Not everyone took the position of errant moral entrepreneurs like Ingrham. Desus and Mero offered late night commentary that was satirically appreciative. Colbert devoted several minutes of airtime making light of the segment followed by asking Anderson Cooper, who was a guest. There was a playfulness to Colbert’s musings, and far from panic or alarm. In fact, according to Late Show part time contributor, “Stoney Von Dankington”, marijuana legalization might have been one of the least important things to occur in California
The segment was a testimony to America’s growing easiness and long overdue acceptance of marijuana for its silliness and quotidian flavor. There were adults, they were behaving like adults, and they just happened to be enjoying cannabis on New Year’s Eve. The people imbibing were not out of control, let alone developing into raging homicidal maniacs. Kingpins, cartels, and terrorists were not enriched. Children were not sacrificed to the gods of the devil weed. The sky did not fall. All that happened was about twenty minutes of air time with the revelers, well, reveling.

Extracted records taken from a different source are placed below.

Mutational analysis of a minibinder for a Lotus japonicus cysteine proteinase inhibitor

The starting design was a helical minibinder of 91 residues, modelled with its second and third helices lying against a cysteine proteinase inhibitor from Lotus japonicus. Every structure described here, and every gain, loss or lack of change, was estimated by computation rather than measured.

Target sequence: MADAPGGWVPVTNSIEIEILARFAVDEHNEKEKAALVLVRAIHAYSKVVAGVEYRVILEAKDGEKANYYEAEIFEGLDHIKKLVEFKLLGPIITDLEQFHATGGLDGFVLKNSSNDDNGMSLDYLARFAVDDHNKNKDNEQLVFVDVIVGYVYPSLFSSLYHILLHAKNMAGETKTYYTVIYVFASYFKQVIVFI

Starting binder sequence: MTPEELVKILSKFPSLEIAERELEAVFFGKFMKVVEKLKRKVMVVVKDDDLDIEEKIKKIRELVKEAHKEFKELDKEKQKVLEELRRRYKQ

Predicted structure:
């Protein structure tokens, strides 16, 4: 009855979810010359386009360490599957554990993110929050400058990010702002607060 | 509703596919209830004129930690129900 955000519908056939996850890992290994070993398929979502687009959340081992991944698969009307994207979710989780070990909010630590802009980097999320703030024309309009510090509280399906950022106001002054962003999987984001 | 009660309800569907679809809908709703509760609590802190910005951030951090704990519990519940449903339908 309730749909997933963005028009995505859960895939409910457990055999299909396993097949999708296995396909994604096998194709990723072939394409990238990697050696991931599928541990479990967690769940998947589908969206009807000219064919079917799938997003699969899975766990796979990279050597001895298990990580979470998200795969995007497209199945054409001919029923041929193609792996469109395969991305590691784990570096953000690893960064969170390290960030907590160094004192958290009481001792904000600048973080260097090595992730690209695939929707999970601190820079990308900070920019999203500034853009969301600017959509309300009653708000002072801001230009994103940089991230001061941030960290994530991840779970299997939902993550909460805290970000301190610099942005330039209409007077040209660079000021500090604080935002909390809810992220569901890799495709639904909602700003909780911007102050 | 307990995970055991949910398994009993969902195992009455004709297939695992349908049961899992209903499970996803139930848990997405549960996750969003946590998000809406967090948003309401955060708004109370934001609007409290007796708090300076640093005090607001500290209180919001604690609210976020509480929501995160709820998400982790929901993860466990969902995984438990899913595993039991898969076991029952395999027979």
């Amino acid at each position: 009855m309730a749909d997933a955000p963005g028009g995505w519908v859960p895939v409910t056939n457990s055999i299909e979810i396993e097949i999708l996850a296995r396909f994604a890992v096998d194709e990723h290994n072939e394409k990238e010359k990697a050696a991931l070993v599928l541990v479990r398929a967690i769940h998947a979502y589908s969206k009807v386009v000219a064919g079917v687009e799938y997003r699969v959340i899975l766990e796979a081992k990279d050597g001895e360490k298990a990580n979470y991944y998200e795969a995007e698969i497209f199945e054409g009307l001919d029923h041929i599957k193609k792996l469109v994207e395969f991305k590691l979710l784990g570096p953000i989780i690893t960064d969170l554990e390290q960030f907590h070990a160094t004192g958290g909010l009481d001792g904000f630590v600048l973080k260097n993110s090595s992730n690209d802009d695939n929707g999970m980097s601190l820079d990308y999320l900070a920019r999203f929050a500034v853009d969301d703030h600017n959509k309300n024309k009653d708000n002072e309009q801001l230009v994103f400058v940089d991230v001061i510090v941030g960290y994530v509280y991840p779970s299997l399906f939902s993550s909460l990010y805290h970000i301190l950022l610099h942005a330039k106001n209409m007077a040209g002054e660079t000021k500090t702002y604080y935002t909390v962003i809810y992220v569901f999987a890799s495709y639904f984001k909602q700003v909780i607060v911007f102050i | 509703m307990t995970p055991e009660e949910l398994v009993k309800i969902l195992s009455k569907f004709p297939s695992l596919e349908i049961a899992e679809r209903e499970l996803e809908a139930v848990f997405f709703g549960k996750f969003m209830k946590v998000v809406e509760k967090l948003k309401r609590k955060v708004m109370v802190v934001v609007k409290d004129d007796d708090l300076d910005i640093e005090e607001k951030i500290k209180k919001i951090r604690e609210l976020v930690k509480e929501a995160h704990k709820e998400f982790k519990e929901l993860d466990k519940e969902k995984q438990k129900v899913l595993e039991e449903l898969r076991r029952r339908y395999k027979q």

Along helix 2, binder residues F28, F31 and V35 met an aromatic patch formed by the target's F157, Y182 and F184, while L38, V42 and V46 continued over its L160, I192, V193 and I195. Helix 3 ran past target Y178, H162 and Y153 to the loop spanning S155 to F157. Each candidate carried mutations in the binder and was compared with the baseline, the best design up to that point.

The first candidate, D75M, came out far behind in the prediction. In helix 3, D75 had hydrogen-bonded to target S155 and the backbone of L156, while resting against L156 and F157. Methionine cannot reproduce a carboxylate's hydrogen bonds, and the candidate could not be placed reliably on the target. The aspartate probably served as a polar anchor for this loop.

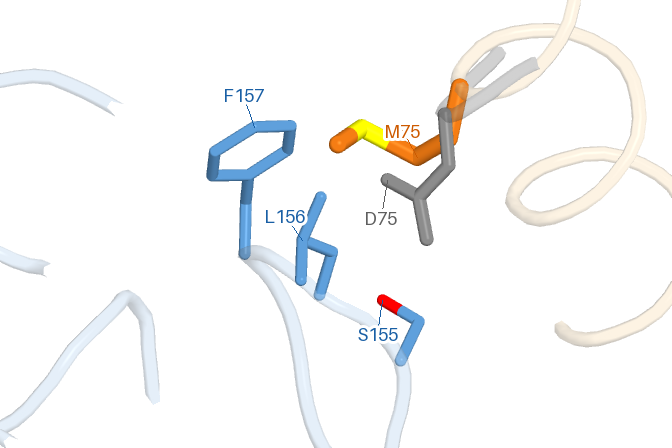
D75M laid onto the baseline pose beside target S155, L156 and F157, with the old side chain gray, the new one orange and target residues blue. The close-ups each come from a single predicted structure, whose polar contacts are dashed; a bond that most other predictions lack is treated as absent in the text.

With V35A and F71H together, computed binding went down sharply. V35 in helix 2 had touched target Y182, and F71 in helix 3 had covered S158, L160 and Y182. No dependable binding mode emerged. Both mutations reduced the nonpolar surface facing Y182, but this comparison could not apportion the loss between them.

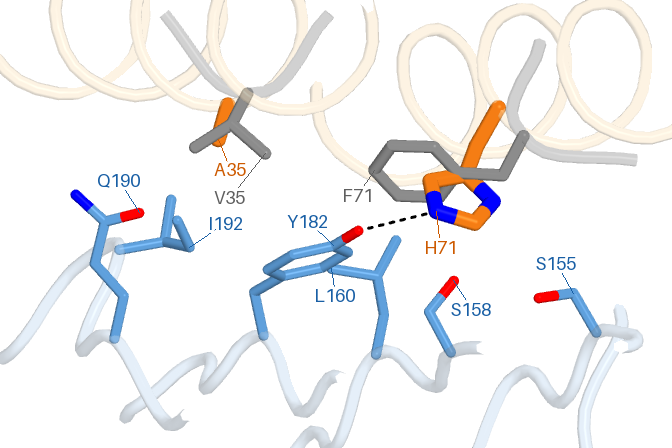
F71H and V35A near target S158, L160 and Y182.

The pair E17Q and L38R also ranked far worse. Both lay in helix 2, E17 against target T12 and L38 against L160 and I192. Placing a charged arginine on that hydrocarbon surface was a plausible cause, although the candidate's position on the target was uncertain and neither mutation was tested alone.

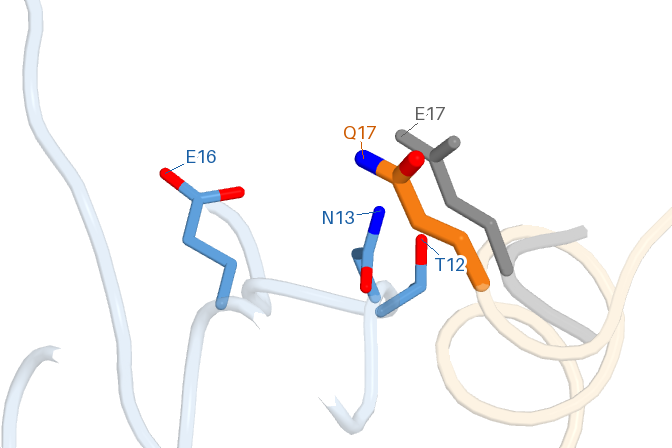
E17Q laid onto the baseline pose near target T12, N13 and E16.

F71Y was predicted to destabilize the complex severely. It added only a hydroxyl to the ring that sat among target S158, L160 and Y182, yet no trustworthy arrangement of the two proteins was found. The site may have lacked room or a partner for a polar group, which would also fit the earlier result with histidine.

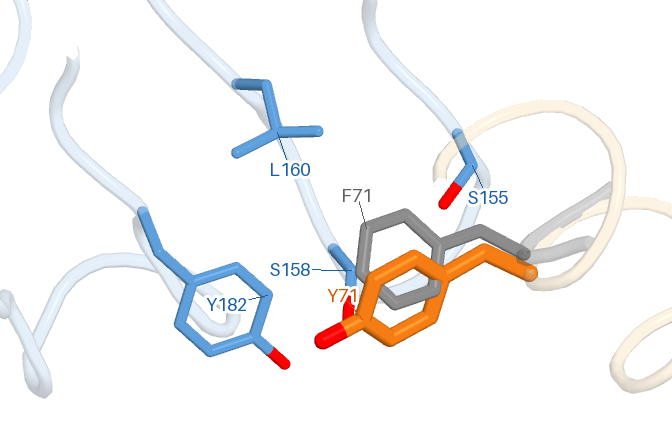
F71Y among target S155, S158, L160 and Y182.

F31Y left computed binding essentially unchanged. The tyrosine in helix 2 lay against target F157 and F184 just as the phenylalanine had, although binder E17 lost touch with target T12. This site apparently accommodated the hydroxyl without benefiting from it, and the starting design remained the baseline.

Cooper appearing on the Late Show with Stephen Colbert after the CNN New Years Even broadcast.As the clock struck midnight on the West Coast many interested in marijuana turned their eyes towards California. The Golden State was the political trailblazer regarding medical marijuana. Now it brings economic, political, and civil heft to the ‘legalize and regulate’ cause. The US State that can be measured against nation-states, let alone it’s confederated siblings, is no longer merely a ‘fellow traveler’. Although the push towards marijuana legalization has made considerable headway since Colorado and Washington voted to legalize in 2012 the importance of California’s change in law cannot be understated. Neither should Kaye’s broadcast. Looking back, her segments on CNN’s New Year’s Eve Live may be a watershed moment crystallizing the normalization of marijuana in American political and popular culture.

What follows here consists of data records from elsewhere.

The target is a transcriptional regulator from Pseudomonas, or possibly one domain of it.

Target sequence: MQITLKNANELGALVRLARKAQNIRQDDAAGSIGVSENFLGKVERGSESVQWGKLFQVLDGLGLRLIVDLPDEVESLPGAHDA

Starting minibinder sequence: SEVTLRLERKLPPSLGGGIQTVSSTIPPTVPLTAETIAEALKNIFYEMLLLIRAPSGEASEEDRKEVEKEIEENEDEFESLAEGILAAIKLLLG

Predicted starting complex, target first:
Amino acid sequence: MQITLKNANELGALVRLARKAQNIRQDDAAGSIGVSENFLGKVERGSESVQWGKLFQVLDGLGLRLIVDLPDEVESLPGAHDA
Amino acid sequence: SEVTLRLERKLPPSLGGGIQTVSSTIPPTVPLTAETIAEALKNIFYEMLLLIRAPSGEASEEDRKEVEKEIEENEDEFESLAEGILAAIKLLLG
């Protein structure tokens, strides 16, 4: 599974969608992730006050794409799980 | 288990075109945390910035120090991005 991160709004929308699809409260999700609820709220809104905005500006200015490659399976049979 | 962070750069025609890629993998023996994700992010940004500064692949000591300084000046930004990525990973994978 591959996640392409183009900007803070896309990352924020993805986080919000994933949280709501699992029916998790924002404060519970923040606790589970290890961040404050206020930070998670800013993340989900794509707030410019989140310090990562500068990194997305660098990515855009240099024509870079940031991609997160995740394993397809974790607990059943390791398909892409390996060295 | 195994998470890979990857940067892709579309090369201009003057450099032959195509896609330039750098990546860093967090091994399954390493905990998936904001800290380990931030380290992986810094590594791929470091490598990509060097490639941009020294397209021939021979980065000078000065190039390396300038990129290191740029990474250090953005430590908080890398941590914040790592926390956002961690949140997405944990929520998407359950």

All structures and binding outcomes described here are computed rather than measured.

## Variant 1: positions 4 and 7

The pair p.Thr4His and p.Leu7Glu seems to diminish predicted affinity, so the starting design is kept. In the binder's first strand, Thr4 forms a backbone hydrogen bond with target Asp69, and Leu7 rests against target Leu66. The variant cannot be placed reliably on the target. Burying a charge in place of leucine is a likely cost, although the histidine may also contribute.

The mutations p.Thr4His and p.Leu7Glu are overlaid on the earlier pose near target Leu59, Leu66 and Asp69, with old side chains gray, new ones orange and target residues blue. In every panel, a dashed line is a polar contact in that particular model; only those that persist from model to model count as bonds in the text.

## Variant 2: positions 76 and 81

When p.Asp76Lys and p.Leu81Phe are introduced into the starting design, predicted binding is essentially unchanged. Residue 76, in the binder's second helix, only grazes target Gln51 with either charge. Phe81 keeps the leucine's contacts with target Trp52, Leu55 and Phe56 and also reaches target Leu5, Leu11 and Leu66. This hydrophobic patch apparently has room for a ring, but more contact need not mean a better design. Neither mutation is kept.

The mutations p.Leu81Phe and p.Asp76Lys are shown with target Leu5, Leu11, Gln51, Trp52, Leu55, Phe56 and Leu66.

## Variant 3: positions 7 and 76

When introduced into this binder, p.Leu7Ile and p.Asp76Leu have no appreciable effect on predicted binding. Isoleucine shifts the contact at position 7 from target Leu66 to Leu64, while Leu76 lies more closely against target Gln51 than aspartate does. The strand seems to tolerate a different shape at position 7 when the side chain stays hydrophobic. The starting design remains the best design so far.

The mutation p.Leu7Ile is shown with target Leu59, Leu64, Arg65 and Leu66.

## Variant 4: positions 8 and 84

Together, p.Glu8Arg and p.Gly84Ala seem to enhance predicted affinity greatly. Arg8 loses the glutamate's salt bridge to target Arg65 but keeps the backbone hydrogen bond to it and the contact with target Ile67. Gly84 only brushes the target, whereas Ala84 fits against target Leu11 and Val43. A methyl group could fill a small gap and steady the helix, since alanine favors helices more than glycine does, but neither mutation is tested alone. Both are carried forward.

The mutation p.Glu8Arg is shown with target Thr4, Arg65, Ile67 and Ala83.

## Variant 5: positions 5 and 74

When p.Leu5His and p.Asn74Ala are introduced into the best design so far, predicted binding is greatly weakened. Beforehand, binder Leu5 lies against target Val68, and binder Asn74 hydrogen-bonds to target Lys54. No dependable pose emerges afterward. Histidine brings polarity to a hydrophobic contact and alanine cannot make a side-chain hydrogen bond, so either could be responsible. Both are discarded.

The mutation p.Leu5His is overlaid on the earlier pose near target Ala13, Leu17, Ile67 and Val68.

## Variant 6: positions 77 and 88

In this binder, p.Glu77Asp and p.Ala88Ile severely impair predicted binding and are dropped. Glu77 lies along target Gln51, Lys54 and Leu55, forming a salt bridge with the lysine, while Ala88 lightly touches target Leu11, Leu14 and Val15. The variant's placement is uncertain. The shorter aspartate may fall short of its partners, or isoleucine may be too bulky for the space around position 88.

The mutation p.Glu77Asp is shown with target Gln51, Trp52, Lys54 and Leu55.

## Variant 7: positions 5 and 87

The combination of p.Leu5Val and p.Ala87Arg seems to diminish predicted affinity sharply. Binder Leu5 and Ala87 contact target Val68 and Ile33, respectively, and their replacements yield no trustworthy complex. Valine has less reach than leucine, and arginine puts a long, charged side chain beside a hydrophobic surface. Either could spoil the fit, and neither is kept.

We must keep some other things in mind while we note this milestone. What we saw on CNN’s New Year’s Eve broadcast was a significant moment in the normalization of marijuana in the United States. What these people were doing, rightfully I might add, would’ve been grounds for arrest in many other jurisdictions. It is the unfortunate fact that for far less than what was going on before America’s eyes, (openly, safety, and in celebratory exuberance) people have had their lives ruined by racist, classist, reactionary, and draconian drug laws. For all those claiming common cause with the side of justice, not just marijuana reformers, that fact must be recognized and rectified. Likewise, we must also understand, that like any substance we may imbibe (like alcohol, tobacco, opiates, or fast food), there are consequences as to how much we use, where we use, and where the we obtain. These must be considered when thinking about regulatory reform. The work of Dr. Mitch Earleywine is an excellent place to start this process.